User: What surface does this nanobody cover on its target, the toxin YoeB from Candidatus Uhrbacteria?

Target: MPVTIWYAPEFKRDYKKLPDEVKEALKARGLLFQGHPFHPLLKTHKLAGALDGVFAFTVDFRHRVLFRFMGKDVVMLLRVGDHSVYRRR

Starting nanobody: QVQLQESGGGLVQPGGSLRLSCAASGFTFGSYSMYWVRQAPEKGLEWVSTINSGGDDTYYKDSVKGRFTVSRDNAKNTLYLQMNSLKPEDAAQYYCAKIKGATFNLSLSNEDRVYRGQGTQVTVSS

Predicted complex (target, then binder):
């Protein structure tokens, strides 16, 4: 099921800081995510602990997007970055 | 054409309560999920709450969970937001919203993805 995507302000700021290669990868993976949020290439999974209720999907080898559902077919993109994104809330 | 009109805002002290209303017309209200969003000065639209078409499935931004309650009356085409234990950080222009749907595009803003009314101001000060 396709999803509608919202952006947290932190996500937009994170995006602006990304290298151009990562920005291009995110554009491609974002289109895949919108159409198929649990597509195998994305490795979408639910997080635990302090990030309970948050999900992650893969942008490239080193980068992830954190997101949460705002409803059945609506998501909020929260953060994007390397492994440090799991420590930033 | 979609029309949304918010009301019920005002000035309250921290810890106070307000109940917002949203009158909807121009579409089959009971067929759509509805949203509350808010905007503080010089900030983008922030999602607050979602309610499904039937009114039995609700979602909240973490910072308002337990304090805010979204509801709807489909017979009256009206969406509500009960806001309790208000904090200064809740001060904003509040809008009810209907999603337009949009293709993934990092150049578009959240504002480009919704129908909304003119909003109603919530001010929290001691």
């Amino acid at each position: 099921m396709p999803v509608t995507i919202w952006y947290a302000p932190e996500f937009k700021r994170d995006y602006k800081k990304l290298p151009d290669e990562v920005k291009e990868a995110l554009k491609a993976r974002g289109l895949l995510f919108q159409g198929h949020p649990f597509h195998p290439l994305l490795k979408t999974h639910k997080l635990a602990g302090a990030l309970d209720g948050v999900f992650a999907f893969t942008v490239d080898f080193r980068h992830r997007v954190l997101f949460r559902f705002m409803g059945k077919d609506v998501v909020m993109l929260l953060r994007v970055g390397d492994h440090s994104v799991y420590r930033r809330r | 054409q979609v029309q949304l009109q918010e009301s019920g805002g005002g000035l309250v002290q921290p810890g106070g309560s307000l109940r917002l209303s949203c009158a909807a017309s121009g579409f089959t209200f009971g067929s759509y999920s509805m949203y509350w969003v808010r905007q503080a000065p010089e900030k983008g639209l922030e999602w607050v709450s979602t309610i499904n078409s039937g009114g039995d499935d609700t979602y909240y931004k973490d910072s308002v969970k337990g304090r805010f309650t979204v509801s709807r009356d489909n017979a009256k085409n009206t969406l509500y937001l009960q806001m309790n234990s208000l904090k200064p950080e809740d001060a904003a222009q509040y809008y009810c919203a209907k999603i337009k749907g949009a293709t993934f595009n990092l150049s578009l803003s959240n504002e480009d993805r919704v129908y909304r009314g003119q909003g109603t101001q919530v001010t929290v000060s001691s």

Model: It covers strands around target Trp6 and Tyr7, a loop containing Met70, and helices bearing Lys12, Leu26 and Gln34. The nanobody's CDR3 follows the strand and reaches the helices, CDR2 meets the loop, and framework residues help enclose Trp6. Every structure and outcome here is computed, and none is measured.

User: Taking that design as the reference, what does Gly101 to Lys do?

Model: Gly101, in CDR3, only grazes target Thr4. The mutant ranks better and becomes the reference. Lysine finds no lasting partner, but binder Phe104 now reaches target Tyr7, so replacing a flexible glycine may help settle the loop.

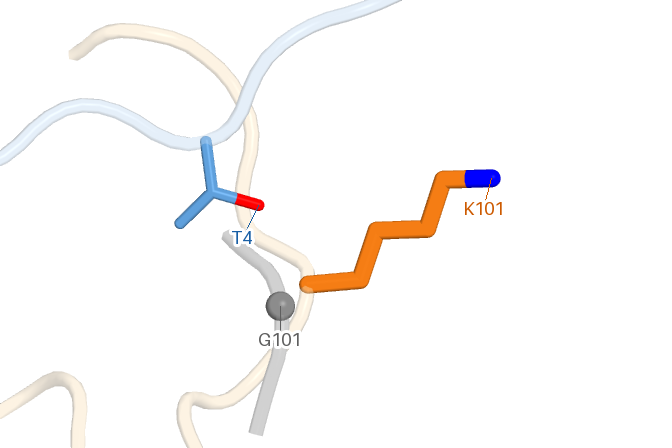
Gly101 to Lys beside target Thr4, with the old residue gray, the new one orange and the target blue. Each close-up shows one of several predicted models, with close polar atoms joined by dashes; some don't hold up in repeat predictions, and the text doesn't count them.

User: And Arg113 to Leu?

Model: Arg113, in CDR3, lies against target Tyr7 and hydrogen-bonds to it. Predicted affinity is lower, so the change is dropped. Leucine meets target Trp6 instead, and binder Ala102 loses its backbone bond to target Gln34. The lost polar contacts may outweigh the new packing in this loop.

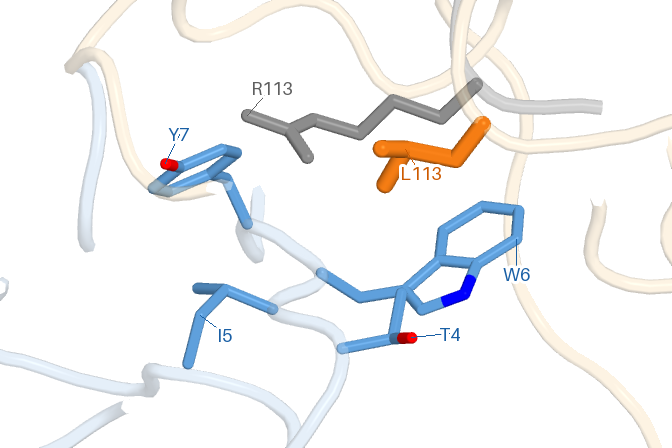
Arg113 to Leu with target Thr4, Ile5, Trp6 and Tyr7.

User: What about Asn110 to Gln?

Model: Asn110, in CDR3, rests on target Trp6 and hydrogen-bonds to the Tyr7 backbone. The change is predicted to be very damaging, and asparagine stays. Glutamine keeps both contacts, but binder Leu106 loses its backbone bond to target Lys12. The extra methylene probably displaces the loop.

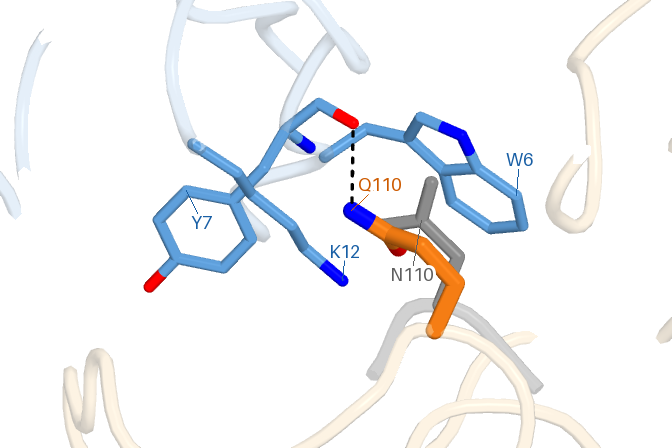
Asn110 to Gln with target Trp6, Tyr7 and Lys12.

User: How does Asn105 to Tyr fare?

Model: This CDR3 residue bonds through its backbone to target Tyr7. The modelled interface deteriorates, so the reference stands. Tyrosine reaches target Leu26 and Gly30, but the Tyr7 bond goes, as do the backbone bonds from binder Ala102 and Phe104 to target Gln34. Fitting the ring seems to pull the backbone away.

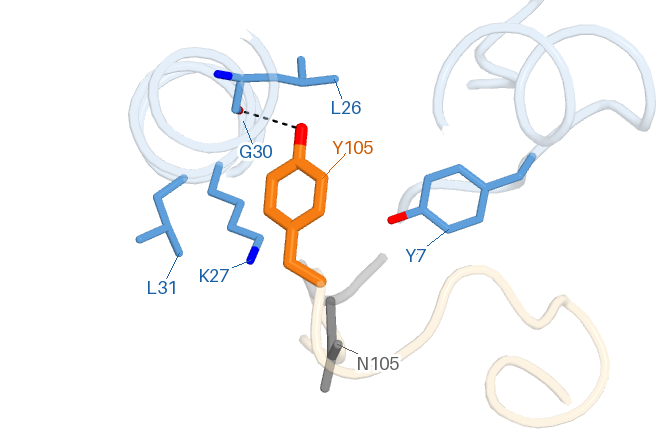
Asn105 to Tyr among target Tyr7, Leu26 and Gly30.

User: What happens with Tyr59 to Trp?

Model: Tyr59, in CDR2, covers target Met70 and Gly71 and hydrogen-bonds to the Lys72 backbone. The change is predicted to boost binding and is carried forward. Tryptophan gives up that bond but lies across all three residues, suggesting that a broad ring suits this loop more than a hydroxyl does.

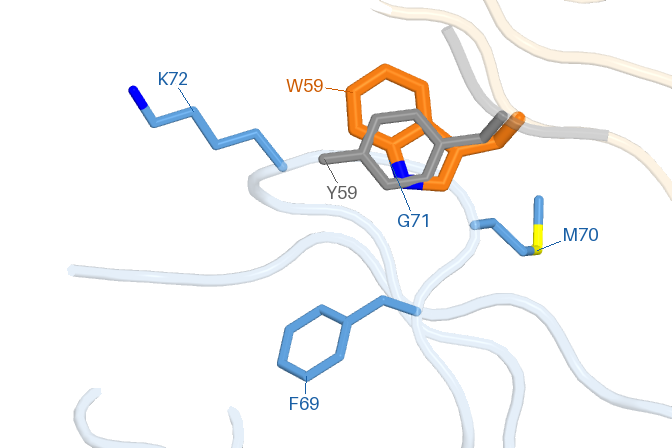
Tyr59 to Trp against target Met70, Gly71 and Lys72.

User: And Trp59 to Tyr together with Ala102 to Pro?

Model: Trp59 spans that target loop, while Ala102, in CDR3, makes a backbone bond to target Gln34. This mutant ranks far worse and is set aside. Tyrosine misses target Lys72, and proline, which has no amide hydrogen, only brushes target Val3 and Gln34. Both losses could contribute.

====

### Your objective
Go through the records and show every line with the string "loop" in it.

### Solution for this exercise
Model: It covers strands around target Trp6 and Tyr7, a loop containing Met70, and helices bearing Lys12, Leu26 and Gln34. The nanobody's CDR3 follows the strand and reaches the helices, CDR2 meets the loop, and framework residues help enclose Trp6. Every structure and outcome here is computed, and none is measured.
Model: Gly101, in CDR3, only grazes target Thr4. The mutant ranks better and becomes the reference. Lysine finds no lasting partner, but binder Phe104 now reaches target Tyr7, so replacing a flexible glycine may help settle the loop.
Model: Arg113, in CDR3, lies against target Tyr7 and hydrogen-bonds to it. Predicted affinity is lower, so the change is dropped. Leucine meets target Trp6 instead, and binder Ala102 loses its backbone bond to target Gln34. The lost polar contacts may outweigh the new packing in this loop.
Model: Asn110, in CDR3, rests on target Trp6 and hydrogen-bonds to the Tyr7 backbone. The change is predicted to be very damaging, and asparagine stays. Glutamine keeps both contacts, but binder Leu106 loses its backbone bond to target Lys12. The extra methylene probably displaces the loop.
Model: Tyr59, in CDR2, covers target Met70 and Gly71 and hydrogen-bonds to the Lys72 backbone. The change is predicted to boost binding and is carried forward. Tryptophan gives up that bond but lies across all three residues, suggesting that a broad ring suits this loop more than a hydroxyl does.
Model: Trp59 spans that target loop, while Ala102, in CDR3, makes a backbone bond to target Gln34. This mutant ranks far worse and is set aside. Tyrosine misses target Lys72, and proline, which has no amide hydrogen, only brushes target Val3 and Gln34. Both losses could contribute.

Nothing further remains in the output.